Quoting 76794p (Reply 66):
The idea of nuclear CG and DDG were interesting I thing we should made the Burke's bigger and made then DDGN's.

The challenge of nukes is costs and how long the various technologies installed will be effective. The DDG I was on (Cochrane DDG 21) was powerful in delivering gunfire support from the 5" 54's and was able to be updated on the electronics side at a reasonable cost. The challenge for the Long Beach was maintaining current technologies. The Talos missiles were removed and the Talos prep room was turned into a gym in later years.

If you like Naval history you will probably enjoy reading about the Battle of Brandon Bay, which the Cochrane participated in after I left.

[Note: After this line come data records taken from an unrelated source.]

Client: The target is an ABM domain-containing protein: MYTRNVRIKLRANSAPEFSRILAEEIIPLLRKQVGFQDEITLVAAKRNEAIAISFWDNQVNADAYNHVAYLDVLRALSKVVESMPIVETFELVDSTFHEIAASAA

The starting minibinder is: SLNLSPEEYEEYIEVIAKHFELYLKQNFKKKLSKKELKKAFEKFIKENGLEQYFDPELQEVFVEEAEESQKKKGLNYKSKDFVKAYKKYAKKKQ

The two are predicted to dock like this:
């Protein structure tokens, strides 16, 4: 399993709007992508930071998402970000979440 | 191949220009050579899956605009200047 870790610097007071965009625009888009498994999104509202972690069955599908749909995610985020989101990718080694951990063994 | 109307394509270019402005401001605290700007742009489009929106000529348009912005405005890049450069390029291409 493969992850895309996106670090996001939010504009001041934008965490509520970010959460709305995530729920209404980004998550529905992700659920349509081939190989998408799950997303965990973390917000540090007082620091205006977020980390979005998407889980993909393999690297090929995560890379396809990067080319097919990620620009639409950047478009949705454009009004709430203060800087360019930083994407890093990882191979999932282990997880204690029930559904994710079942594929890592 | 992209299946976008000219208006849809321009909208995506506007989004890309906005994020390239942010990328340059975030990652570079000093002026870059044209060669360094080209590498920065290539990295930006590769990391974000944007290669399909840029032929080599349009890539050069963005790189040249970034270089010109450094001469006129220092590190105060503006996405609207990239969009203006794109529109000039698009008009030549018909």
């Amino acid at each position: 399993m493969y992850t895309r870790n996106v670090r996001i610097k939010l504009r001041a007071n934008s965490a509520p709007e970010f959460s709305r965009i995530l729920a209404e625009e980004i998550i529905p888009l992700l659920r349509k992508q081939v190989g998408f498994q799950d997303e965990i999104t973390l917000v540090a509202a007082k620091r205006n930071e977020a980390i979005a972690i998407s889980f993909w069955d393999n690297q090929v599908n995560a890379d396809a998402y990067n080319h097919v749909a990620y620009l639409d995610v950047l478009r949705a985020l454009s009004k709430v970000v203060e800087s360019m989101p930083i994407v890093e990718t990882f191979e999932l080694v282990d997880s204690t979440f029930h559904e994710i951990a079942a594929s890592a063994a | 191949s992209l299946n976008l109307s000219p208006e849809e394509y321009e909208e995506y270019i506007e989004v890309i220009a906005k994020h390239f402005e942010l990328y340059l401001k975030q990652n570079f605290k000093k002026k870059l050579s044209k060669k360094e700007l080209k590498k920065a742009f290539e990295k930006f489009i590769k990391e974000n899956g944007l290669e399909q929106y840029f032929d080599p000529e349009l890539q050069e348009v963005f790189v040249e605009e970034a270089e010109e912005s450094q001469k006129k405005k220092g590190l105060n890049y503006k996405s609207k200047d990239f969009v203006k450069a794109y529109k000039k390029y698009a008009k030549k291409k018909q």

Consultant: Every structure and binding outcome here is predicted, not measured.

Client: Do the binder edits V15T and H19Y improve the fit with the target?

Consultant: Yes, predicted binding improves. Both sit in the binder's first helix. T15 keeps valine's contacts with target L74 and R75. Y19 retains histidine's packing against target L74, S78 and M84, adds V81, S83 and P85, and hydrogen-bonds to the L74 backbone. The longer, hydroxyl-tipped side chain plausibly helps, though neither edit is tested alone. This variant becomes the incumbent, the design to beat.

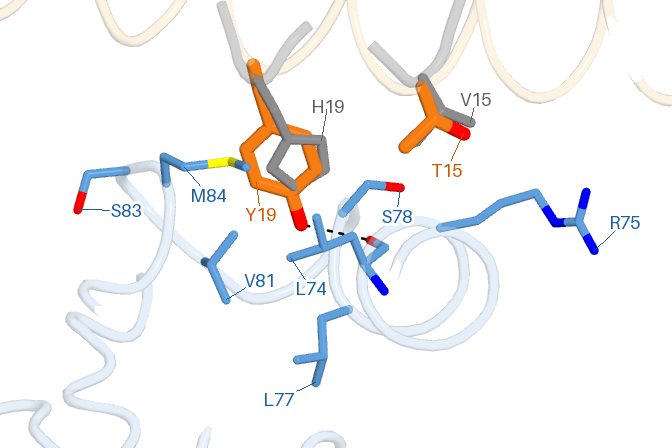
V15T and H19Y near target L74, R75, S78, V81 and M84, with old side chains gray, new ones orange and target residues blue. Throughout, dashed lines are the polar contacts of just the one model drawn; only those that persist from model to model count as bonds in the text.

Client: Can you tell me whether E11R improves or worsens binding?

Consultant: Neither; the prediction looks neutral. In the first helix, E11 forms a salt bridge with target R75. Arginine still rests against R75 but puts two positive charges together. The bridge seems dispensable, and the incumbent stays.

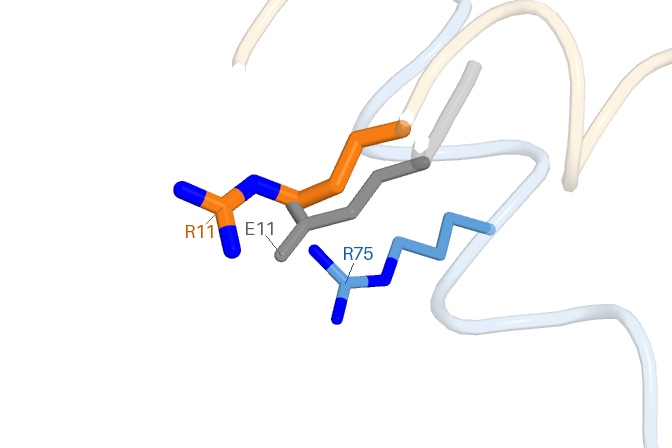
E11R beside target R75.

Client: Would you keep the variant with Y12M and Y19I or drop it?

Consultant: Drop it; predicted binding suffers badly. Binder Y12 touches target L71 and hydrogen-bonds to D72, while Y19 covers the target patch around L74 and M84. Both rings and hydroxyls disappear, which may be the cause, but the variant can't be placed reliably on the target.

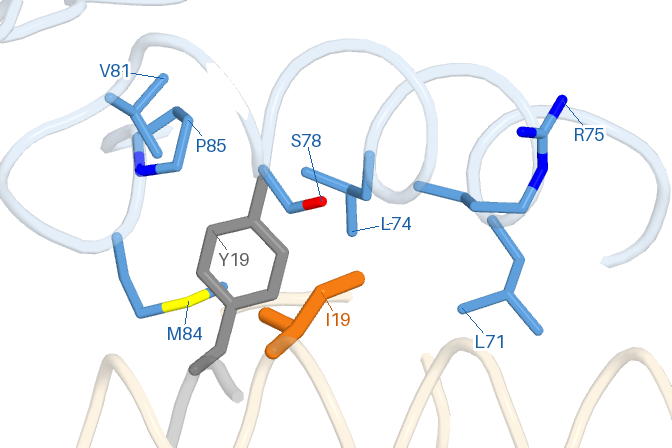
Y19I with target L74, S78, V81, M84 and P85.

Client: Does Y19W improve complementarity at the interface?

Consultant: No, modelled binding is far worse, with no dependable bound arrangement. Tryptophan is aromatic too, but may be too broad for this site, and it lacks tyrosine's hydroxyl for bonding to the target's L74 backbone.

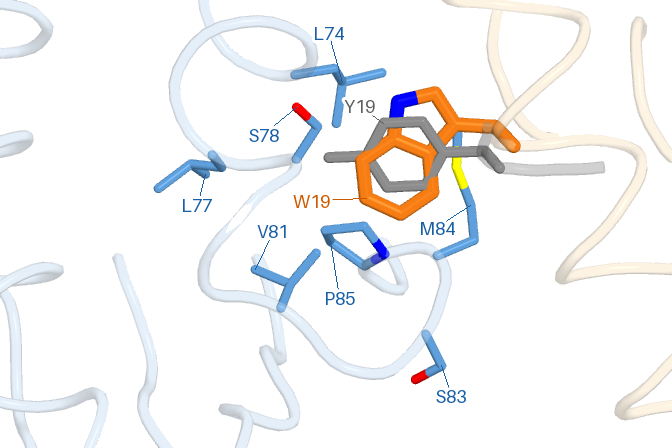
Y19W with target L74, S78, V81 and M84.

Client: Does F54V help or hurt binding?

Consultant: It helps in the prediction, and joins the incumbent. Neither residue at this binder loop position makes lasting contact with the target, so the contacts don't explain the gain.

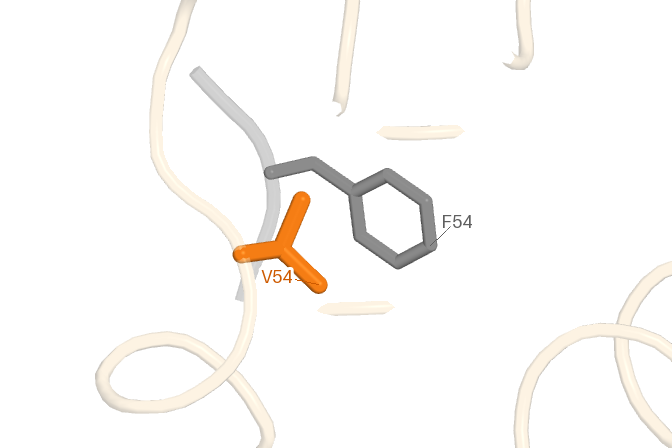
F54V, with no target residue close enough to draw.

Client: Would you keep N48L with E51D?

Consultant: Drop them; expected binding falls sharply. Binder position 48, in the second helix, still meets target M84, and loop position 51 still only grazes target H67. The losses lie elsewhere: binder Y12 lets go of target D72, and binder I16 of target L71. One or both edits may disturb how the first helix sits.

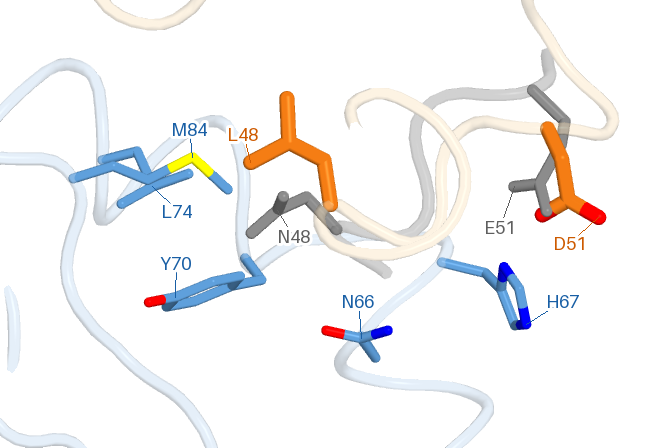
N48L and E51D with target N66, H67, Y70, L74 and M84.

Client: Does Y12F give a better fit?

Google Battle of Brandon Bay for YouTube

or read the basic narrative at

http://www.usscochrane.org/index.php...tent&view=article&id=131&Itemid=76


User currently offlinedaedaeg From United States of America, joined Feb 2003, 657 posts, RR: 1
Reply 68, posted (1 year 3 months 3 weeks 6 days 4 hours ago) and read 1738 times:

Quoting rutley21 (Thread starter):
I ship out for "Recruit Training Command", aka boot camp, on June 5th 2013. I will spend 9 weeks in Great Lakes, IL for boot camp and then an additional 4 weeks for an engineering course that I have to take. After that I go out into the fleet, I won't know where I'm headed until after I graduate boot camp.

Oh wow, my nephew starts his Navy boot camp on the same day. Congrats and wish you the best of luck.



Everyday you're alive is a good day.